嗓音從胸腔中輕震而出,慢條斯理,卻穩操勝券:「阮阮,你真的很不乖。」
白阮張開紅唇:「我——唔!」
男人忽然掐上白阮的下巴,五指收攏,雖然在笑,可眼神卻滿是陰狠:「我脾氣是好,但不代表我什麼都能容忍。」
白阮昳麗的臉蛋慘白,嘴唇顫抖。
「再不乖,我就只能把你鎖起來,」封宴說:
「鎖起來,你就乖了。
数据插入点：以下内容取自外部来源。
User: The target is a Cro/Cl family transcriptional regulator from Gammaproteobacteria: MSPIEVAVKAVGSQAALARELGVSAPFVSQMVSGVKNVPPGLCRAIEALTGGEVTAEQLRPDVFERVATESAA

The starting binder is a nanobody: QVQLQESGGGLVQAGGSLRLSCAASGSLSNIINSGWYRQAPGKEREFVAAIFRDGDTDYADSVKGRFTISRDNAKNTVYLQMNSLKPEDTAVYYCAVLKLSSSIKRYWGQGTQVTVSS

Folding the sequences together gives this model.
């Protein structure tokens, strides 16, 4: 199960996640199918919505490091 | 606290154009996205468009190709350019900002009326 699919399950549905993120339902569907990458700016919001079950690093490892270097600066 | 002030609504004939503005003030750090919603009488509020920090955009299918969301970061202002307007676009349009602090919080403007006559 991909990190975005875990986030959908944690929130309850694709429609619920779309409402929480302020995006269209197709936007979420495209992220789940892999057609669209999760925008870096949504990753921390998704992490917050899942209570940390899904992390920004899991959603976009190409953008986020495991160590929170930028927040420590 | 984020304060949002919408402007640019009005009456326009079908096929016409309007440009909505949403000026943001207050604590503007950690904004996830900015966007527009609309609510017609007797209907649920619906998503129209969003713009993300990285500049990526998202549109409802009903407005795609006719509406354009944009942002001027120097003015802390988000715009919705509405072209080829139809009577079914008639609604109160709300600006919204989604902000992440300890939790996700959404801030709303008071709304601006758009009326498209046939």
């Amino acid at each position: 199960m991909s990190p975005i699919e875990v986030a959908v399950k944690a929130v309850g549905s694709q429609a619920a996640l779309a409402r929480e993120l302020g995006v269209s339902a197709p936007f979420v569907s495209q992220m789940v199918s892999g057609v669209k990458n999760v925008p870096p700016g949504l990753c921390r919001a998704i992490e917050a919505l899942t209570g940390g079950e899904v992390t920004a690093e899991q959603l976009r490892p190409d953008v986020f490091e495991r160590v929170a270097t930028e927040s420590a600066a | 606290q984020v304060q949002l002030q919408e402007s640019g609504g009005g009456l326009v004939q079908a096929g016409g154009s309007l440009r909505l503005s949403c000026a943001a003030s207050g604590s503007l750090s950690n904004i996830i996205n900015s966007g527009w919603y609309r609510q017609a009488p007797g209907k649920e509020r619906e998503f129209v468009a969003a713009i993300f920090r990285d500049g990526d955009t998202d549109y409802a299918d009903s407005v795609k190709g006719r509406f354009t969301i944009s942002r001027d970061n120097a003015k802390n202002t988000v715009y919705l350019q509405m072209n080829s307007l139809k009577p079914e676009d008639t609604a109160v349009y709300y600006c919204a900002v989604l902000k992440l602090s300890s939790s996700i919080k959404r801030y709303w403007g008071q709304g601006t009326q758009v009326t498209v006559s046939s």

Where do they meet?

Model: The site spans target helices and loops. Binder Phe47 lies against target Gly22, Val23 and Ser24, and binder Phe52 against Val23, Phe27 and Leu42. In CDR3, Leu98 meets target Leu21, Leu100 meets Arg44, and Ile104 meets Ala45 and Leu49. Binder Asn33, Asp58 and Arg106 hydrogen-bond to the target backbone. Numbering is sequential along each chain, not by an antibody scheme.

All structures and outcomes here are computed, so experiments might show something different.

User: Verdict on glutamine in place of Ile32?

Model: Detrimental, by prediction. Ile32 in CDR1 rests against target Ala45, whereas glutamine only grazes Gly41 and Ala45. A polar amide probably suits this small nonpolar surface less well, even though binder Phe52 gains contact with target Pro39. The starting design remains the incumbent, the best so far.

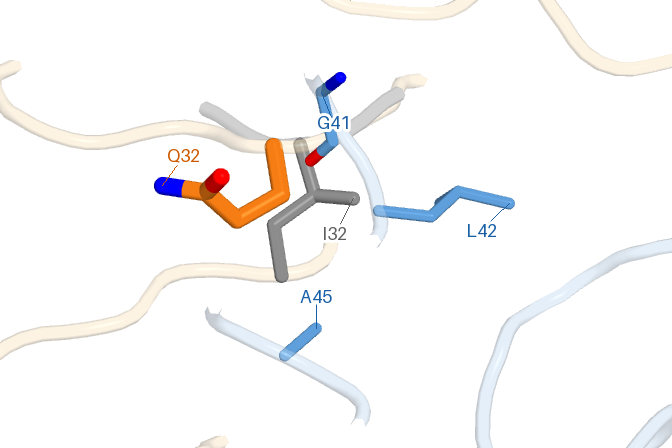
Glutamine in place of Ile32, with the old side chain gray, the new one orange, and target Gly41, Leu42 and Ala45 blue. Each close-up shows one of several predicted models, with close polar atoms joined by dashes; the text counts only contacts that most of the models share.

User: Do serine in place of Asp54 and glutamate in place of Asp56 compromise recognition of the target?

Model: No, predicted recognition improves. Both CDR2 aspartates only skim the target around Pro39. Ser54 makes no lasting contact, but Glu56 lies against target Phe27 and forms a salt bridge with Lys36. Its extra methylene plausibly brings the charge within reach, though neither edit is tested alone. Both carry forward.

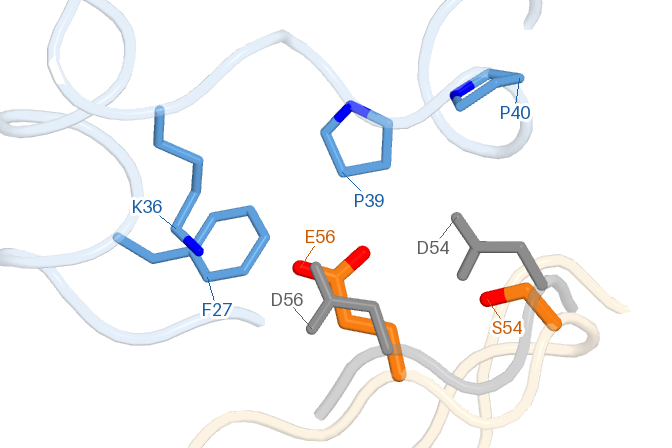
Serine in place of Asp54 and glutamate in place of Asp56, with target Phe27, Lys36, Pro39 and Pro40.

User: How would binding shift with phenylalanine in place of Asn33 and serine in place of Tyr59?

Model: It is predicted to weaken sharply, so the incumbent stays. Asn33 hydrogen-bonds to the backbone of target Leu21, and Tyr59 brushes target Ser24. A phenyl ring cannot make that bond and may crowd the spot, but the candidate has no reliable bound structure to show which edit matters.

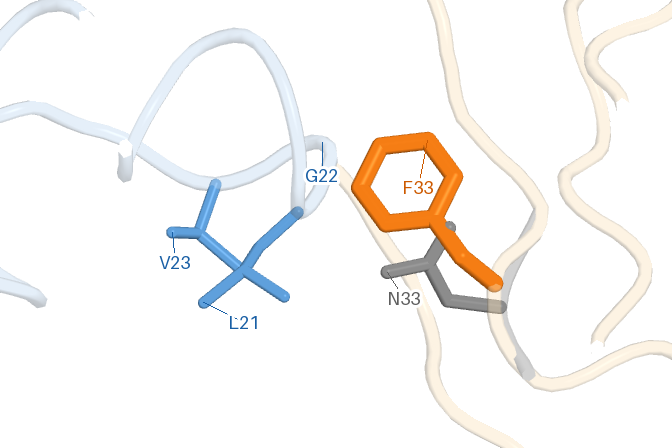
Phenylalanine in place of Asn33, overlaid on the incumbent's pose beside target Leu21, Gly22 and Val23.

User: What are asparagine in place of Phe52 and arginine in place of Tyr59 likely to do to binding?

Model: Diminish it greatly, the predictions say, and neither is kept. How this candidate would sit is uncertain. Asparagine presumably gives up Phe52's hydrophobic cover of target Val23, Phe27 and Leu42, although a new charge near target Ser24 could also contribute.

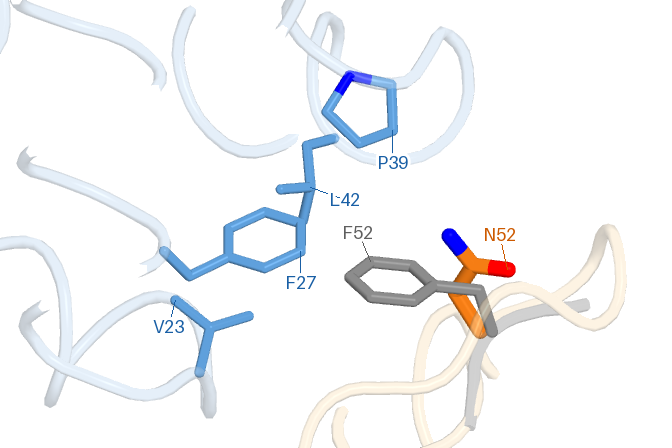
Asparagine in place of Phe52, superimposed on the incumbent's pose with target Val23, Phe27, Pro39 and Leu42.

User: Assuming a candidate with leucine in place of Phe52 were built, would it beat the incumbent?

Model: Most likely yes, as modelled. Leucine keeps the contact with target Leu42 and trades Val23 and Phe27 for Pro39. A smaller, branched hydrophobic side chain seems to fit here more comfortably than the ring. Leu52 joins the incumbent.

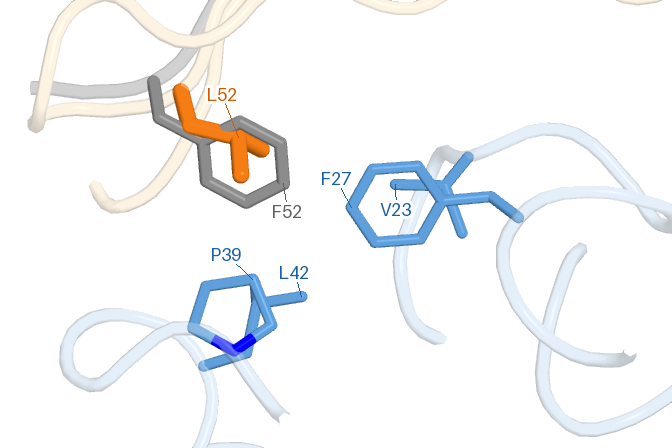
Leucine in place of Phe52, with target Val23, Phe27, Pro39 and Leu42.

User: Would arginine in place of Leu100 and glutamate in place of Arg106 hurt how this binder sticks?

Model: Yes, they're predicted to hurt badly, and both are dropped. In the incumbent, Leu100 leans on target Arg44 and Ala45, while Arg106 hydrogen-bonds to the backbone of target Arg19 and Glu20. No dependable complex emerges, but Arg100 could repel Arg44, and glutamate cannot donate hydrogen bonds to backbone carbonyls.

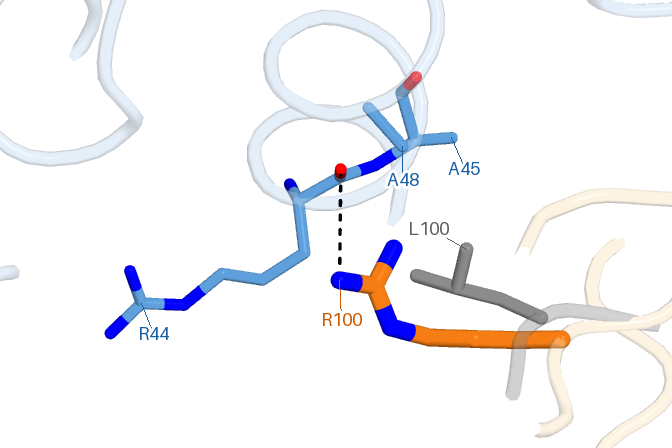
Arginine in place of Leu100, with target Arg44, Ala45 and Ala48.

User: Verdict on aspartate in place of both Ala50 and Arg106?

」
桃知彥深吸了口氣。
不是,這劇情到底是怎麼轉到這裡來的?
......所以這對劇情是古早霸總文學裡「他逃,他追,他插翅難飛」的戲碼?
這個封宴是個心有白月光,又是個對小替身有著變態控制欲的死病嬌!還想搞囚禁Play!
桃知彥的嫌棄溢於言表。
都出軌了還有臉玩病嬌!
到底是誰寫的這麼神經的小說!
被掐著脖子的白阮不停的顫抖,他被迫抬起下巴,卻不敢反抗。
眼睫一顫一顫的,似乎在害怕。
白阮真的很害怕封宴生氣,封宴每次生氣都好像換了個人似的,很駭人。
之前發現白阮晚上給導師打電話請教問題的那次,封宴就發了火。
那晚,封宴把他鎖在床上,餵了藥,被欺負的連站都站不起來。
他被鐵鏈鎖了一個多星期,膝蓋都跪腫了。
白阮想起那段時光就覺得恥辱恐懼,他再也不想經歷了。
「哥......我真的錯了,求求你......」白阮渾身顫抖,像是小動物那般的哀求。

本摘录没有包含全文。